Table: Pass@1 Results Across Benchmarks

Method	Dafny2Verus	MBPP	HumanEval
AlphaVerus	24.1%	6.5%	7.2%
RFT	34.5%	3.8%	5.6%
PSV-Verus	65.6%	36.8%	19.1%

Scaling analysis indicates logarithmic improvements with questions per iteration and further gains from iterative vs. one-shot training. Ablations identify formal verification supervision as the most critical: removing verification results in over 50% relative performance loss in Pass@1 across benchmarks, while removing difficulty awareness or diversity from the proposer each cause 5–11% drops.

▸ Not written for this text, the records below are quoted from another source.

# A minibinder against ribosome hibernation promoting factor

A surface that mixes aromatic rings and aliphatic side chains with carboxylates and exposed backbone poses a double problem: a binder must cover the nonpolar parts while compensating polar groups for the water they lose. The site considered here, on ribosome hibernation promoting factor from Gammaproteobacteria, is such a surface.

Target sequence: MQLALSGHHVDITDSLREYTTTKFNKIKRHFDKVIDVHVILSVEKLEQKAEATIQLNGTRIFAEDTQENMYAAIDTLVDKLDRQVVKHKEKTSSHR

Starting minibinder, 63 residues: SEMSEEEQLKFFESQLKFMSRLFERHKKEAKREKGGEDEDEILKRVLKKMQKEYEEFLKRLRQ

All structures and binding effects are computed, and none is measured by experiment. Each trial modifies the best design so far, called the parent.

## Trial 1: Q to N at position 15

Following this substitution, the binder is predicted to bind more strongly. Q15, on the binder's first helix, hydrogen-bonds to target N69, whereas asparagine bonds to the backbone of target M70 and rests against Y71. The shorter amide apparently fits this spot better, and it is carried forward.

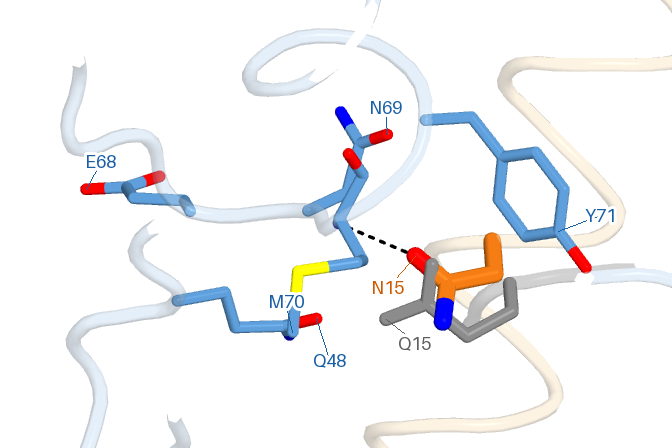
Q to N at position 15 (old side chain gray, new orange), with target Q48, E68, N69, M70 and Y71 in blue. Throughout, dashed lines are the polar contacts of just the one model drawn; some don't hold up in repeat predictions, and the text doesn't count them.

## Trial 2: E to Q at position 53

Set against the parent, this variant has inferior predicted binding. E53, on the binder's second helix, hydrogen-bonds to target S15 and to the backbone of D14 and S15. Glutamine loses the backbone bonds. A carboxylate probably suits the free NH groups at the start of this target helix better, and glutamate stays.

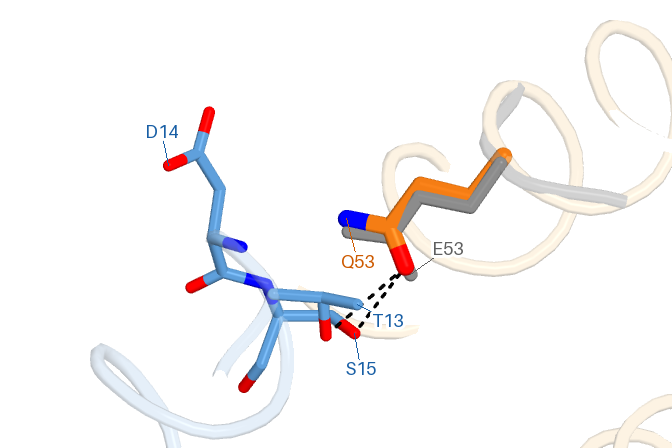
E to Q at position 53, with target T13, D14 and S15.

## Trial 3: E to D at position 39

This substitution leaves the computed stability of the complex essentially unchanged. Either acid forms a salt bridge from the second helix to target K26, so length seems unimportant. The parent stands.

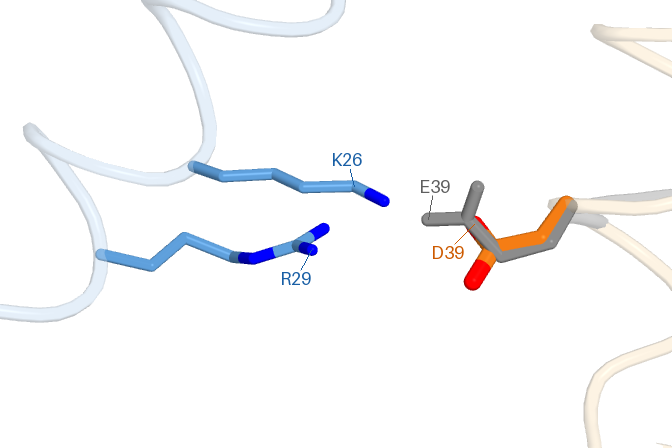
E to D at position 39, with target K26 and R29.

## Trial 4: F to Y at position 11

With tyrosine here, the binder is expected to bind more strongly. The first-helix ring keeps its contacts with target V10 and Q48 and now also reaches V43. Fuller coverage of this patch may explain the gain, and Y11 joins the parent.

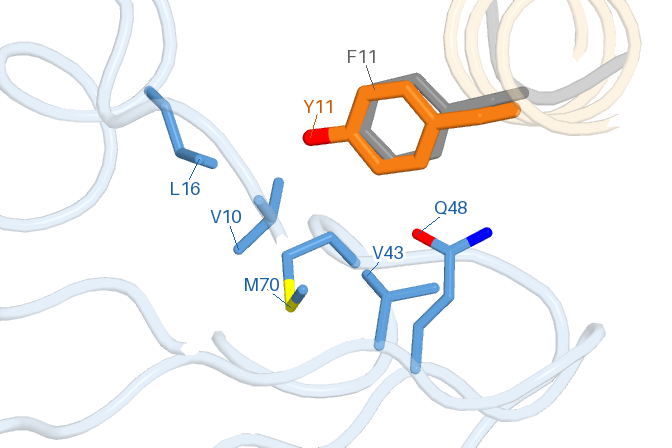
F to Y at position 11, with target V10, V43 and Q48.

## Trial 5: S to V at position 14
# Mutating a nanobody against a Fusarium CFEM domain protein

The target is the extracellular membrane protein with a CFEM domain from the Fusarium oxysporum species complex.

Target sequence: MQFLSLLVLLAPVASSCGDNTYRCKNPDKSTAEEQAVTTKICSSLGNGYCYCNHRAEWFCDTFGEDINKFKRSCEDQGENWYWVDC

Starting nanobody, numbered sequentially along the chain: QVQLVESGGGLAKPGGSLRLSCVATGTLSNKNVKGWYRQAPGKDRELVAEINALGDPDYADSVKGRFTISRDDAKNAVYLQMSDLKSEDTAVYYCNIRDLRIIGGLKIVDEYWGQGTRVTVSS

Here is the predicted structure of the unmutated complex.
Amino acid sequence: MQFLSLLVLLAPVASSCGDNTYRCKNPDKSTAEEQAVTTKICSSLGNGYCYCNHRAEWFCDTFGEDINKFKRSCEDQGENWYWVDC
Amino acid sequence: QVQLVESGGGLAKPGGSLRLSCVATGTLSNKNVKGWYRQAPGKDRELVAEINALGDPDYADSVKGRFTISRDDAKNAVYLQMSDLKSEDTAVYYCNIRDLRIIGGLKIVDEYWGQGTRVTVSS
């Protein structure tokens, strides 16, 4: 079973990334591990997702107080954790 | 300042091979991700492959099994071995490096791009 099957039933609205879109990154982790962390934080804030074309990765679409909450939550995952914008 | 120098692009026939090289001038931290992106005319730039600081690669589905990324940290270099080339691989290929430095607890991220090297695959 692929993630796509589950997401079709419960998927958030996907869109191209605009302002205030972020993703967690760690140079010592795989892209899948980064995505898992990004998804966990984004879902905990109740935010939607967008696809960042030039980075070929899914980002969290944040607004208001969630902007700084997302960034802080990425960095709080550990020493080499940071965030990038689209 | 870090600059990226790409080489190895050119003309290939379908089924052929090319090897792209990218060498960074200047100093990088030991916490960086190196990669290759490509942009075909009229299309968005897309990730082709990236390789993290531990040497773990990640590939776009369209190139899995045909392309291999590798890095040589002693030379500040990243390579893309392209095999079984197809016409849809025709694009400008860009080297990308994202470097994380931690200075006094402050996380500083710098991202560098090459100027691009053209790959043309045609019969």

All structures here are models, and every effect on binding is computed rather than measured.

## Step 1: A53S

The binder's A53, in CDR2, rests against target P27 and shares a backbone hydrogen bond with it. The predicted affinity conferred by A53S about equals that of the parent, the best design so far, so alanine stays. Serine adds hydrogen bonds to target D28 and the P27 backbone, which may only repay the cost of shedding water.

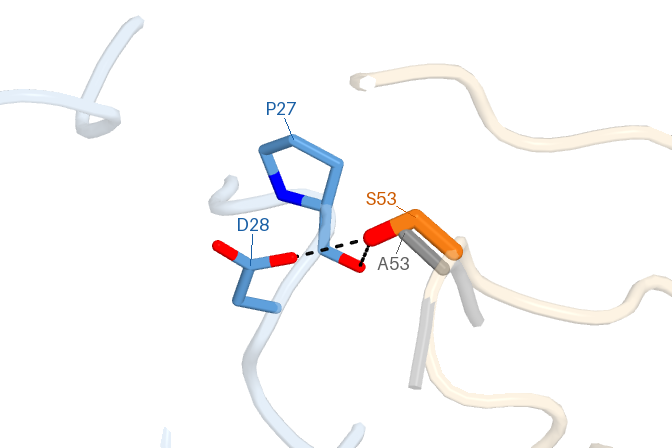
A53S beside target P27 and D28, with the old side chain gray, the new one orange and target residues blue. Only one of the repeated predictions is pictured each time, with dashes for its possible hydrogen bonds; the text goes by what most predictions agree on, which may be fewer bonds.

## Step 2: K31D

7. Assumptions, Limitations, and Scope

• Verifier properties: The effectiveness of PSV-Verus hinges on access to a sound (though potentially incomplete) specification verifier, such as Verus. Some correct programs may be rejected, capping coverage, but all accepted solutions are valid.
• Compute requirements: The protocol is resource intensive, with solving and verifying thousands of specs per round requiring significant parallel compute (∼24 hours on 8× L40 GPUs for core experiments).
• Spec filtering: A nontrivial fraction of candidate specs are invalid or un-compilable, necessitating robust pre-filtering procedures (e.g., compilation with stubs to ensure syntactic well-formedness).
• Domain generality: PSV requires a verifiable formal specification language. Extending beyond domains with robust verifiers remains an open area.

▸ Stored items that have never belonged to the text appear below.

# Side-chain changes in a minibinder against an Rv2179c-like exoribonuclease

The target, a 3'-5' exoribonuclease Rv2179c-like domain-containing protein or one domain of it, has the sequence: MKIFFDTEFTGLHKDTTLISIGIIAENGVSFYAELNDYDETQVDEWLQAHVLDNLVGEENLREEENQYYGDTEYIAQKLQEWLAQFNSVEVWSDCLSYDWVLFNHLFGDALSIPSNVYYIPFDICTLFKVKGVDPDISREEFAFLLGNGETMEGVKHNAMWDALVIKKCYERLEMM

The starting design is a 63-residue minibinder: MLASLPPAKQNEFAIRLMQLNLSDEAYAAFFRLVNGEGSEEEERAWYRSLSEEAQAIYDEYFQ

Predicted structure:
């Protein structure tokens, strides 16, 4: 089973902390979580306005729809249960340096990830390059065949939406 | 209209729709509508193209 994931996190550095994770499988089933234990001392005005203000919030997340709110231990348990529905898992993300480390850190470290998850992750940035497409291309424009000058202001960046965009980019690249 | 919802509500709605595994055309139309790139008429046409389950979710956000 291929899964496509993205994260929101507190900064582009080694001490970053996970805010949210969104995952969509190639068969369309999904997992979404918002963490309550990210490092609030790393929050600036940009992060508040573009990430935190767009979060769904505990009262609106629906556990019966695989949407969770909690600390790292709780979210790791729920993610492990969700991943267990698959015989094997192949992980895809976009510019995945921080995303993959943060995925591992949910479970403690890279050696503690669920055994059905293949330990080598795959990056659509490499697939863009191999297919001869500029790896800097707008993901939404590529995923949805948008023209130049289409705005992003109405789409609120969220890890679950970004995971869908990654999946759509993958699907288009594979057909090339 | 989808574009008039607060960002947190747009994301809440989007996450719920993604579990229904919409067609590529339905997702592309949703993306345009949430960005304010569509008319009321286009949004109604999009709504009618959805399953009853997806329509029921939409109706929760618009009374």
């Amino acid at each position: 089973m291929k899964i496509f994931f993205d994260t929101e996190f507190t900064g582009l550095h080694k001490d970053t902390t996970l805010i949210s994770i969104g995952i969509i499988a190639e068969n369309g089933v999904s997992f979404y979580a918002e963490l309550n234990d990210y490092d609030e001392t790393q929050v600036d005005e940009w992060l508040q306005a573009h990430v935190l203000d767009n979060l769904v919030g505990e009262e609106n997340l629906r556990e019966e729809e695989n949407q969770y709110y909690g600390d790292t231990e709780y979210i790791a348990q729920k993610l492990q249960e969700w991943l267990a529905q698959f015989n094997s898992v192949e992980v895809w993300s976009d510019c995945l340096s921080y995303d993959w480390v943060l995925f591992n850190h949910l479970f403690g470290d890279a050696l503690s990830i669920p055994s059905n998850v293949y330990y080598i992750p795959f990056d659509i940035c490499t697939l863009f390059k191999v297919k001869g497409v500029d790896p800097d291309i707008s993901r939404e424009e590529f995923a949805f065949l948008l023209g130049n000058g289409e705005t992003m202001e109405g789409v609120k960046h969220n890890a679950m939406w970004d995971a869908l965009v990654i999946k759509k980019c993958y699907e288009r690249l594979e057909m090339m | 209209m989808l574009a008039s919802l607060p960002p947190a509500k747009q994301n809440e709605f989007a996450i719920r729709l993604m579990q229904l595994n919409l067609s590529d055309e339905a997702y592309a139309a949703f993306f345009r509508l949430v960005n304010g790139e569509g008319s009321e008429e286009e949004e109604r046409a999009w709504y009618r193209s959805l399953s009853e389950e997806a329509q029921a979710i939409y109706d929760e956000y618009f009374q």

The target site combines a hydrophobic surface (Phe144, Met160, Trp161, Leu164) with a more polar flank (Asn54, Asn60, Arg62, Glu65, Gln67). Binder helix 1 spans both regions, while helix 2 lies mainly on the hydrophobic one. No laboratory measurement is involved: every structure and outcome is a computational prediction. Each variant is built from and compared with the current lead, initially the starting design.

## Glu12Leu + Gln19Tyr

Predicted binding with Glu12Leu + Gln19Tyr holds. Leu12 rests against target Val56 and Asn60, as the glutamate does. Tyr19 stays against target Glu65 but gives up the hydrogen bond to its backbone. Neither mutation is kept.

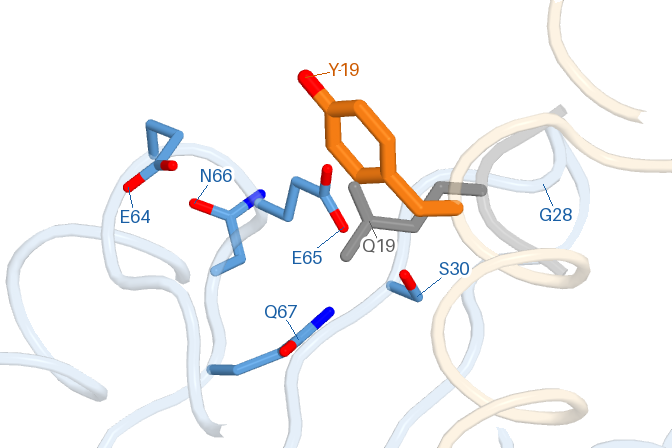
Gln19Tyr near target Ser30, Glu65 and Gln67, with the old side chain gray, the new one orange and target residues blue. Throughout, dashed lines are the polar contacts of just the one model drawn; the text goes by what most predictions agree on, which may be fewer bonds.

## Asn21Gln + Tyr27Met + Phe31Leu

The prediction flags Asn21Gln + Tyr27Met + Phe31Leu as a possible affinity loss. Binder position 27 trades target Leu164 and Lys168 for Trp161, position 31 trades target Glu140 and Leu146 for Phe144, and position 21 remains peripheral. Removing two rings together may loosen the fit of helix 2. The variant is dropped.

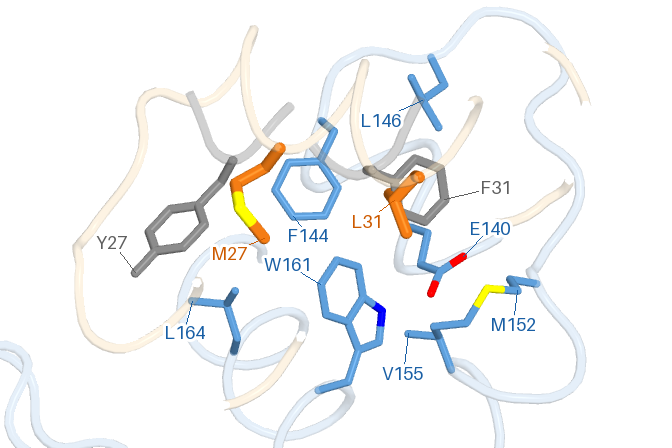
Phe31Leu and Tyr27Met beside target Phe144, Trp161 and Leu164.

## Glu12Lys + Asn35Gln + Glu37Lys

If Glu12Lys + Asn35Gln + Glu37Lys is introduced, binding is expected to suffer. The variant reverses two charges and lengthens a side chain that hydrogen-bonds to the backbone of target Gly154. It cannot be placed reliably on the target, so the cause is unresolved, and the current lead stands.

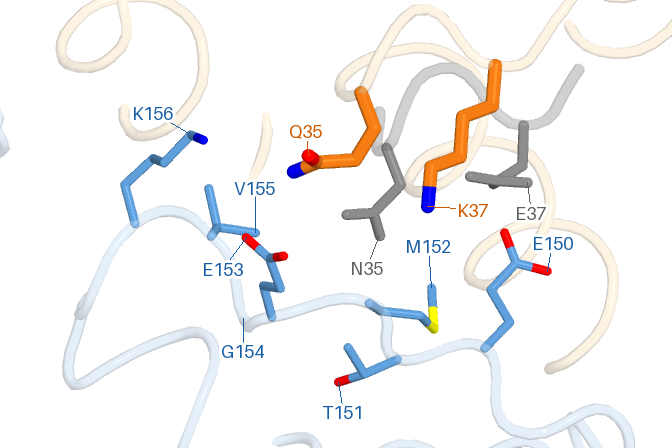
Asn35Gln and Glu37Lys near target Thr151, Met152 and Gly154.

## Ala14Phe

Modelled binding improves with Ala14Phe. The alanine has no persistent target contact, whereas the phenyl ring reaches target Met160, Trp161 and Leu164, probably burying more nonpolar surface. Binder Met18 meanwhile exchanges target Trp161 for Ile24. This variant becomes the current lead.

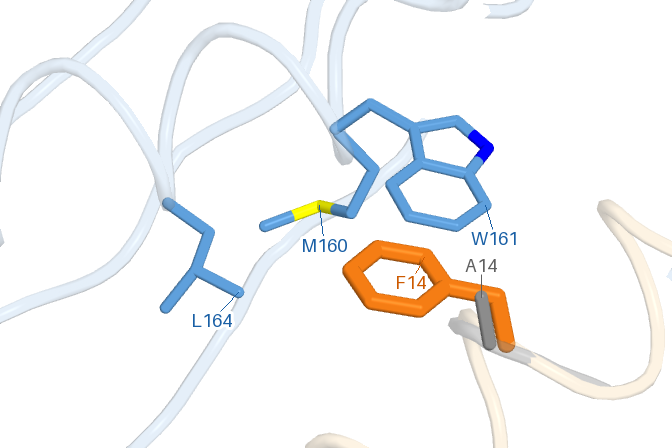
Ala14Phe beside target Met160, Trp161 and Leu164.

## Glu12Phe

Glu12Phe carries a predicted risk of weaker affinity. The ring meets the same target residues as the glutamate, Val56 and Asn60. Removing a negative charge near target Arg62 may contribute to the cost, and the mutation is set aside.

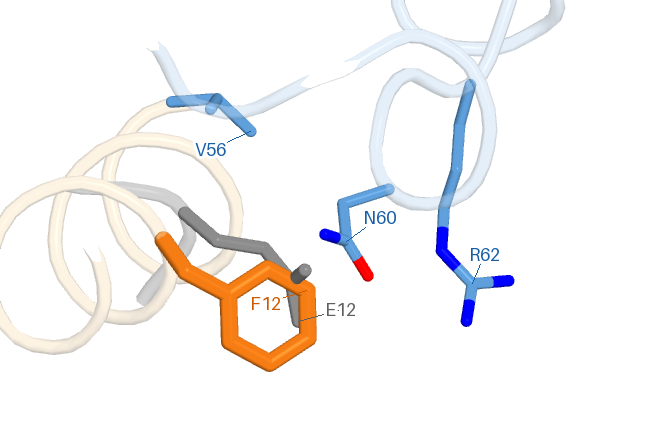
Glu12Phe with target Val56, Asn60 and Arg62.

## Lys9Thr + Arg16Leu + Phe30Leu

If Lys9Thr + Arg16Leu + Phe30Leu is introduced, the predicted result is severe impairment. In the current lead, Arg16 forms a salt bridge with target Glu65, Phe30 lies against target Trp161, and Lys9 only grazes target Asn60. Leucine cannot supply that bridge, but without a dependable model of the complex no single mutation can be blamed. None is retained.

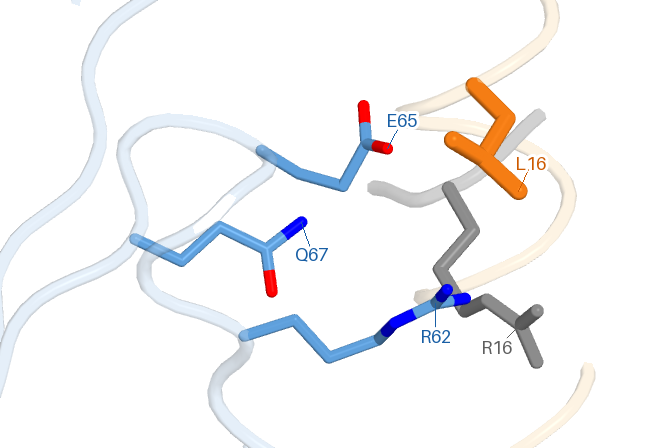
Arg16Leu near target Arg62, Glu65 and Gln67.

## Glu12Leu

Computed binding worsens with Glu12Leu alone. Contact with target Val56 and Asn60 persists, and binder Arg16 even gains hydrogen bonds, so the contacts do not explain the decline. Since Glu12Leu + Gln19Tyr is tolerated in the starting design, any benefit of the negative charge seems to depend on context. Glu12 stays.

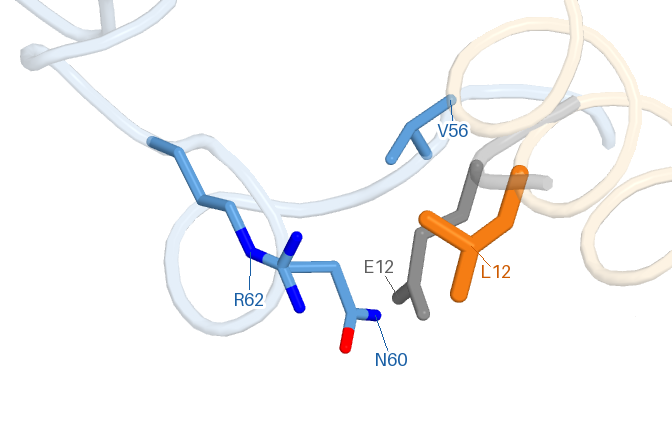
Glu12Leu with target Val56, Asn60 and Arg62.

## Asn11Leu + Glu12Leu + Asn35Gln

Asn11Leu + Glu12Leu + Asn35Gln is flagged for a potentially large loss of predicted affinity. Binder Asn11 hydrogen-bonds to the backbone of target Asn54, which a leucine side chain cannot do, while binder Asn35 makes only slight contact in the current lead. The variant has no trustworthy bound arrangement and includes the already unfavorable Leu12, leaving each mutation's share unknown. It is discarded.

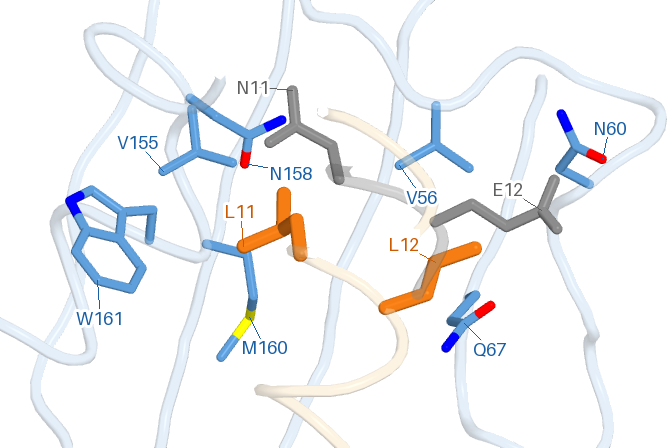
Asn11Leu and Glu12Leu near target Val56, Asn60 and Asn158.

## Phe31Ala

A key implication is that this approach generalizes to any code or proof synthesis setting where formally checkable correctness is available; however, the necessity of such a verifier remains the main constraint.

8. Significance and Distinctiveness Within AI for Program Synthesis

PSV-Verus demonstrates that self-play, when mediated by formal verification, is sufficient for training performant code-generation LLMs from scratch—without any recourse to human-written problems or solutions (Wilf et al., 20 Dec 2025). This distinguishes it from reward-hacked self-play for games or unit-test driven code synthesis, which are vulnerable to over-fitting, reward exploitation, or propagation of human errors. By integrating difficulty-aware curricula, explicit verification gating, and rejection-based fine-tuning, PSV-Verus sets a new baseline for data-free curriculum development in verified programming domains.